What the task asks
From the entries below, print exactly the span beginning with the line holding "## The CDR2 edge and the CDR3 loop" and ending with the line holding "Serine at 98", endpoints included, and skip any pictures.

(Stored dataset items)
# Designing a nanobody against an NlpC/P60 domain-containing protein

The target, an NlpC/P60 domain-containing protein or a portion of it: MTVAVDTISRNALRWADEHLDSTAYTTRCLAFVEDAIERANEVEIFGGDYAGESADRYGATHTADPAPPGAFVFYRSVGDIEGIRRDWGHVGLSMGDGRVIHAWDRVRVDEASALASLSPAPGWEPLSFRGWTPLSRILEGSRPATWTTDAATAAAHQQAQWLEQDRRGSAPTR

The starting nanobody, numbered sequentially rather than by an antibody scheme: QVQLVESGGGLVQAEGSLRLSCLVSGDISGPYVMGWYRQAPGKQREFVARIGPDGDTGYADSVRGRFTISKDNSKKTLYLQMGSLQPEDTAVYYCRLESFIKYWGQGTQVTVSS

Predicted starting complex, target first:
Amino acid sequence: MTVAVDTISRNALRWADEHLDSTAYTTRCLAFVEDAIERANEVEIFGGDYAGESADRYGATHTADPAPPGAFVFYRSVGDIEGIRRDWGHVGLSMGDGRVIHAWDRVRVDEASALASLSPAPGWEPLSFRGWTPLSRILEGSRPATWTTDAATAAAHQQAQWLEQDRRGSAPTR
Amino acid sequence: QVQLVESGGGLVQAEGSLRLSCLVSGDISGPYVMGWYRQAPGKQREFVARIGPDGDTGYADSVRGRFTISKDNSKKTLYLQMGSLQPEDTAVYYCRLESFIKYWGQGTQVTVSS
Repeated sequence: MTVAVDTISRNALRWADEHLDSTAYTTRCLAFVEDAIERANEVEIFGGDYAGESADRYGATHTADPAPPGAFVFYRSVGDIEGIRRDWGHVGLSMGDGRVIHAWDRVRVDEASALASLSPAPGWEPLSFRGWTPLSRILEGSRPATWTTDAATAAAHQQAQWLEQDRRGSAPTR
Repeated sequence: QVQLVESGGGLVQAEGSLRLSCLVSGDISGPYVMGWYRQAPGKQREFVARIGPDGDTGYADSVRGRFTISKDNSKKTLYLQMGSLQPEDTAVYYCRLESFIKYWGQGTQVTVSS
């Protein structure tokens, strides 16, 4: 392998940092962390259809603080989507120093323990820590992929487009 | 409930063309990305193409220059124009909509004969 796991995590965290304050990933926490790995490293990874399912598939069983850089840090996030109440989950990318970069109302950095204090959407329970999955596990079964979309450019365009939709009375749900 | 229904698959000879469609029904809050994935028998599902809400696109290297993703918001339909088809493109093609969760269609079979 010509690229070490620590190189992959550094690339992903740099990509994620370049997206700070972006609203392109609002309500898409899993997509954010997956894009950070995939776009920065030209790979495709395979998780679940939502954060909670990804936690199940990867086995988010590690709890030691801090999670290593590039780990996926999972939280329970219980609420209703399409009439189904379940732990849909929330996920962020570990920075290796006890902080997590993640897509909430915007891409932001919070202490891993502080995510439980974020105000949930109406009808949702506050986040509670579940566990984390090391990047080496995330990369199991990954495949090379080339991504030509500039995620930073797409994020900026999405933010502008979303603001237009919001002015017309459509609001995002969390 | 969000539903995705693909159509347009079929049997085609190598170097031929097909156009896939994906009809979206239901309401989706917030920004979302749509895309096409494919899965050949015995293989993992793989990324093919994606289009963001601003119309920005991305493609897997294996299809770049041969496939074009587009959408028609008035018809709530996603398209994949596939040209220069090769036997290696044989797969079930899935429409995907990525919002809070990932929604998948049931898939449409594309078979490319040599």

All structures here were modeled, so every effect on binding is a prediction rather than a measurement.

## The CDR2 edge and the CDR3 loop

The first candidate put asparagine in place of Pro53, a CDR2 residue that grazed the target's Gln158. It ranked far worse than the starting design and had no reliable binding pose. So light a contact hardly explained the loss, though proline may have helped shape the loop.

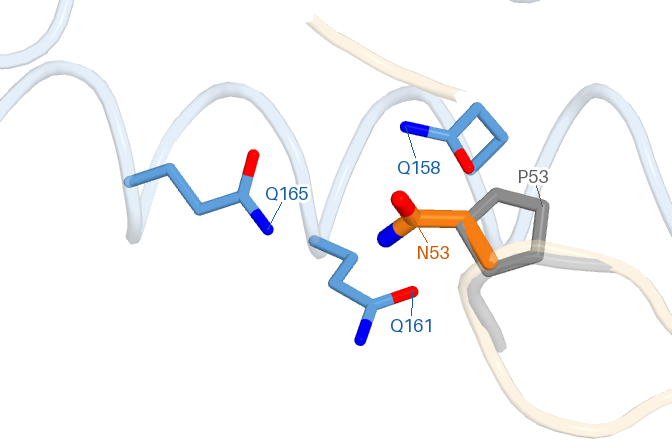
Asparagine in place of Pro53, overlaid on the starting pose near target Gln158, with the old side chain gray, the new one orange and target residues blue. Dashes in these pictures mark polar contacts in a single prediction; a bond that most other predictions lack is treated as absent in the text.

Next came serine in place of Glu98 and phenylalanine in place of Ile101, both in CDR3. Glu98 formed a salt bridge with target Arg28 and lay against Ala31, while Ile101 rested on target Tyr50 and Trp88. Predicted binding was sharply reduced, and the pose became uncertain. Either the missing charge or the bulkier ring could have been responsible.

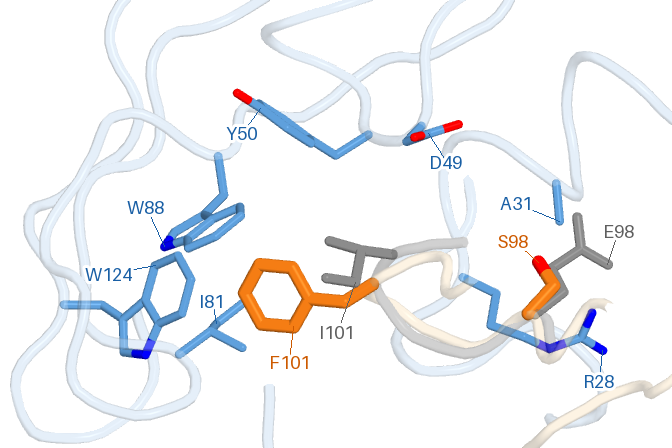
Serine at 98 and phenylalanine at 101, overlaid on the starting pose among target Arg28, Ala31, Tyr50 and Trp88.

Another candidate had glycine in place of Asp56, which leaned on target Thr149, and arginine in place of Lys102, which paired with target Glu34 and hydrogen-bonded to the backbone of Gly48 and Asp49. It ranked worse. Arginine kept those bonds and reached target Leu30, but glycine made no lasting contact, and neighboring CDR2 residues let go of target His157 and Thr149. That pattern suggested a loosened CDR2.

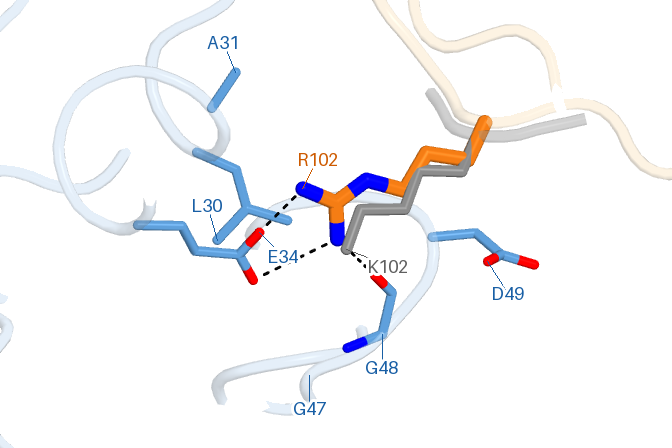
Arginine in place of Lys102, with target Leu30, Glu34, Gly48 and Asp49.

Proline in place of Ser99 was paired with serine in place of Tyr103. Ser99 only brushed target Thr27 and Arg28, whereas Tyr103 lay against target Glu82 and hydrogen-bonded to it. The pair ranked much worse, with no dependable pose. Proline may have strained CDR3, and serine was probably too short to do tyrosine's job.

Solution to this problem
## The CDR2 edge and the CDR3 loop

The first candidate put asparagine in place of Pro53, a CDR2 residue that grazed the target's Gln158. It ranked far worse than the starting design and had no reliable binding pose. So light a contact hardly explained the loss, though proline may have helped shape the loop.

Asparagine in place of Pro53, overlaid on the starting pose near target Gln158, with the old side chain gray, the new one orange and target residues blue. Dashes in these pictures mark polar contacts in a single prediction; a bond that most other predictions lack is treated as absent in the text.

Next came serine in place of Glu98 and phenylalanine in place of Ile101, both in CDR3. Glu98 formed a salt bridge with target Arg28 and lay against Ala31, while Ile101 rested on target Tyr50 and Trp88. Predicted binding was sharply reduced, and the pose became uncertain. Either the missing charge or the bulkier ring could have been responsible.

Serine at 98 and phenylalanine at 101, overlaid on the starting pose among target Arg28, Ala31, Tyr50 and Trp88.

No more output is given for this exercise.